● **Task statement**: Copy the listing as it is written, and leave each picture out.

[Input for this task]

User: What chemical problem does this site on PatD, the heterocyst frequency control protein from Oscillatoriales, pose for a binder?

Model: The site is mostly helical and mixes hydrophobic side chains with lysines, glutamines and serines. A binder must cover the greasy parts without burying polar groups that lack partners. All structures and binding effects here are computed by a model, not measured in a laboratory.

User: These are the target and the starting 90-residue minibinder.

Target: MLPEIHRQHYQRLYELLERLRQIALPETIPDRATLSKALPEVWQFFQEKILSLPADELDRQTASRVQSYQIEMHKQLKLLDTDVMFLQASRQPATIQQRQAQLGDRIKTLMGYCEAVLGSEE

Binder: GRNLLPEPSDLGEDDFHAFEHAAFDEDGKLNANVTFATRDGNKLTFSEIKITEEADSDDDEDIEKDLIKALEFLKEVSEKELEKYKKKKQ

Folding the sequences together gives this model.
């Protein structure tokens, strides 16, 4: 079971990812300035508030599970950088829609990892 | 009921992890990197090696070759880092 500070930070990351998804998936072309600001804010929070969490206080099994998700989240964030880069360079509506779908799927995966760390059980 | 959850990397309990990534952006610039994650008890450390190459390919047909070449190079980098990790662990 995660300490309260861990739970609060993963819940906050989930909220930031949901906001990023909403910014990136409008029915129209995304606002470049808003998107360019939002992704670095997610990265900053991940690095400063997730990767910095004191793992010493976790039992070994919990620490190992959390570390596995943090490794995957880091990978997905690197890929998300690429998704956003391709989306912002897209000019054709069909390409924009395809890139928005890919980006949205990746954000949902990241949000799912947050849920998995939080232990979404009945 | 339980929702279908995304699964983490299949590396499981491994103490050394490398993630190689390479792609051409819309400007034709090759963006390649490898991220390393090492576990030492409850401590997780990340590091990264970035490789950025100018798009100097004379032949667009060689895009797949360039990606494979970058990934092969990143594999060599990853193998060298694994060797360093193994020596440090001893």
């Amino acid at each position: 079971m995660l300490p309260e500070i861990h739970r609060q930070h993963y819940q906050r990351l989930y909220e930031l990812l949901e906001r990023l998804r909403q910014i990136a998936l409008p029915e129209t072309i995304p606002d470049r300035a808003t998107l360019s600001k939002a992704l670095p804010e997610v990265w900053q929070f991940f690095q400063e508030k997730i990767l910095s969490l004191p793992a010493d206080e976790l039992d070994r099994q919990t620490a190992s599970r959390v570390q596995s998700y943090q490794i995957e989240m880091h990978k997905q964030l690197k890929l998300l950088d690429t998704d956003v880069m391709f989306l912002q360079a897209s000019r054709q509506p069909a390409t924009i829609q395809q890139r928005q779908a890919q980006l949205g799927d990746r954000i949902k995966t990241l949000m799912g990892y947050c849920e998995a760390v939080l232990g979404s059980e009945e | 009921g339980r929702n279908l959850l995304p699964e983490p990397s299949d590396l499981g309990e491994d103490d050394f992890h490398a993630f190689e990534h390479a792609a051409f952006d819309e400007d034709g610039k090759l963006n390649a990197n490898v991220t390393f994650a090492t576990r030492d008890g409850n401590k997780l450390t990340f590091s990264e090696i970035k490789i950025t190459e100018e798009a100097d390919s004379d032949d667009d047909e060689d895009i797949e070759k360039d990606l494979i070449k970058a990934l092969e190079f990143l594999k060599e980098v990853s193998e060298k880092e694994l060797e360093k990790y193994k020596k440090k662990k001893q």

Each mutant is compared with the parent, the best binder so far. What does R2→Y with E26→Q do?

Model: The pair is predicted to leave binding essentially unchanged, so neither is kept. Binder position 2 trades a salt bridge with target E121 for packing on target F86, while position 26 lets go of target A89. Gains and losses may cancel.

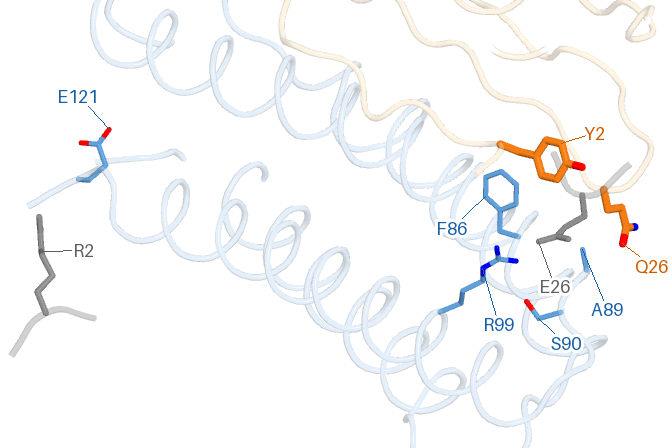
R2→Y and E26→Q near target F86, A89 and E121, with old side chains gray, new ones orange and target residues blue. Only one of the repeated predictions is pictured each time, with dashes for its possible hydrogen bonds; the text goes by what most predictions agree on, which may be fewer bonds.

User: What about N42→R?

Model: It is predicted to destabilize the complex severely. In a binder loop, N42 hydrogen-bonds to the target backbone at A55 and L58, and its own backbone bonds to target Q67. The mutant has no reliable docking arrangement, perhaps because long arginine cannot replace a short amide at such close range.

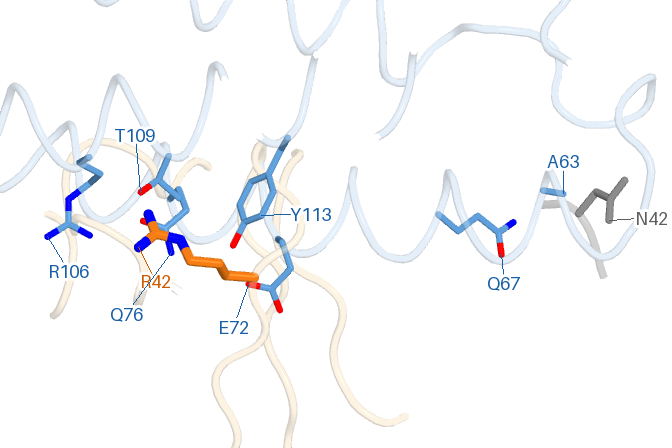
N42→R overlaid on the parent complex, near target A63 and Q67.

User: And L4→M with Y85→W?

[/Input for this task]

● **Completed exercise**:
User: What chemical problem does this site on PatD, the heterocyst frequency control protein from Oscillatoriales, pose for a binder?

Model: The site is mostly helical and mixes hydrophobic side chains with lysines, glutamines and serines. A binder must cover the greasy parts without burying polar groups that lack partners. All structures and binding effects here are computed by a model, not measured in a laboratory.

User: These are the target and the starting 90-residue minibinder.

Target: MLPEIHRQHYQRLYELLERLRQIALPETIPDRATLSKALPEVWQFFQEKILSLPADELDRQTASRVQSYQIEMHKQLKLLDTDVMFLQASRQPATIQQRQAQLGDRIKTLMGYCEAVLGSEE

Binder: GRNLLPEPSDLGEDDFHAFEHAAFDEDGKLNANVTFATRDGNKLTFSEIKITEEADSDDDEDIEKDLIKALEFLKEVSEKELEKYKKKKQ

Folding the sequences together gives this model.
């Protein structure tokens, strides 16, 4: 079971990812300035508030599970950088829609990892 | 009921992890990197090696070759880092 500070930070990351998804998936072309600001804010929070969490206080099994998700989240964030880069360079509506779908799927995966760390059980 | 959850990397309990990534952006610039994650008890450390190459390919047909070449190079980098990790662990 995660300490309260861990739970609060993963819940906050989930909220930031949901906001990023909403910014990136409008029915129209995304606002470049808003998107360019939002992704670095997610990265900053991940690095400063997730990767910095004191793992010493976790039992070994919990620490190992959390570390596995943090490794995957880091990978997905690197890929998300690429998704956003391709989306912002897209000019054709069909390409924009395809890139928005890919980006949205990746954000949902990241949000799912947050849920998995939080232990979404009945 | 339980929702279908995304699964983490299949590396499981491994103490050394490398993630190689390479792609051409819309400007034709090759963006390649490898991220390393090492576990030492409850401590997780990340590091990264970035490789950025100018798009100097004379032949667009060689895009797949360039990606494979970058990934092969990143594999060599990853193998060298694994060797360093193994020596440090001893």
């Amino acid at each position: 079971m995660l300490p309260e500070i861990h739970r609060q930070h993963y819940q906050r990351l989930y909220e930031l990812l949901e906001r990023l998804r909403q910014i990136a998936l409008p029915e129209t072309i995304p606002d470049r300035a808003t998107l360019s600001k939002a992704l670095p804010e997610v990265w900053q929070f991940f690095q400063e508030k997730i990767l910095s969490l004191p793992a010493d206080e976790l039992d070994r099994q919990t620490a190992s599970r959390v570390q596995s998700y943090q490794i995957e989240m880091h990978k997905q964030l690197k890929l998300l950088d690429t998704d956003v880069m391709f989306l912002q360079a897209s000019r054709q509506p069909a390409t924009i829609q395809q890139r928005q779908a890919q980006l949205g799927d990746r954000i949902k995966t990241l949000m799912g990892y947050c849920e998995a760390v939080l232990g979404s059980e009945e | 009921g339980r929702n279908l959850l995304p699964e983490p990397s299949d590396l499981g309990e491994d103490d050394f992890h490398a993630f190689e990534h390479a792609a051409f952006d819309e400007d034709g610039k090759l963006n390649a990197n490898v991220t390393f994650a090492t576990r030492d008890g409850n401590k997780l450390t990340f590091s990264e090696i970035k490789i950025t190459e100018e798009a100097d390919s004379d032949d667009d047909e060689d895009i797949e070759k360039d990606l494979i070449k970058a990934l092969e190079f990143l594999k060599e980098v990853s193998e060298k880092e694994l060797e360093k990790y193994k020596k440090k662990k001893q």

Each mutant is compared with the parent, the best binder so far. What does R2→Y with E26→Q do?

Model: The pair is predicted to leave binding essentially unchanged, so neither is kept. Binder position 2 trades a salt bridge with target E121 for packing on target F86, while position 26 lets go of target A89. Gains and losses may cancel.

R2→Y and E26→Q near target F86, A89 and E121, with old side chains gray, new ones orange and target residues blue. Only one of the repeated predictions is pictured each time, with dashes for its possible hydrogen bonds; the text goes by what most predictions agree on, which may be fewer bonds.

User: What about N42→R?

Model: It is predicted to destabilize the complex severely. In a binder loop, N42 hydrogen-bonds to the target backbone at A55 and L58, and its own backbone bonds to target Q67. The mutant has no reliable docking arrangement, perhaps because long arginine cannot replace a short amide at such close range.

N42→R overlaid on the parent complex, near target A63 and Q67.

User: And L4→M with Y85→W?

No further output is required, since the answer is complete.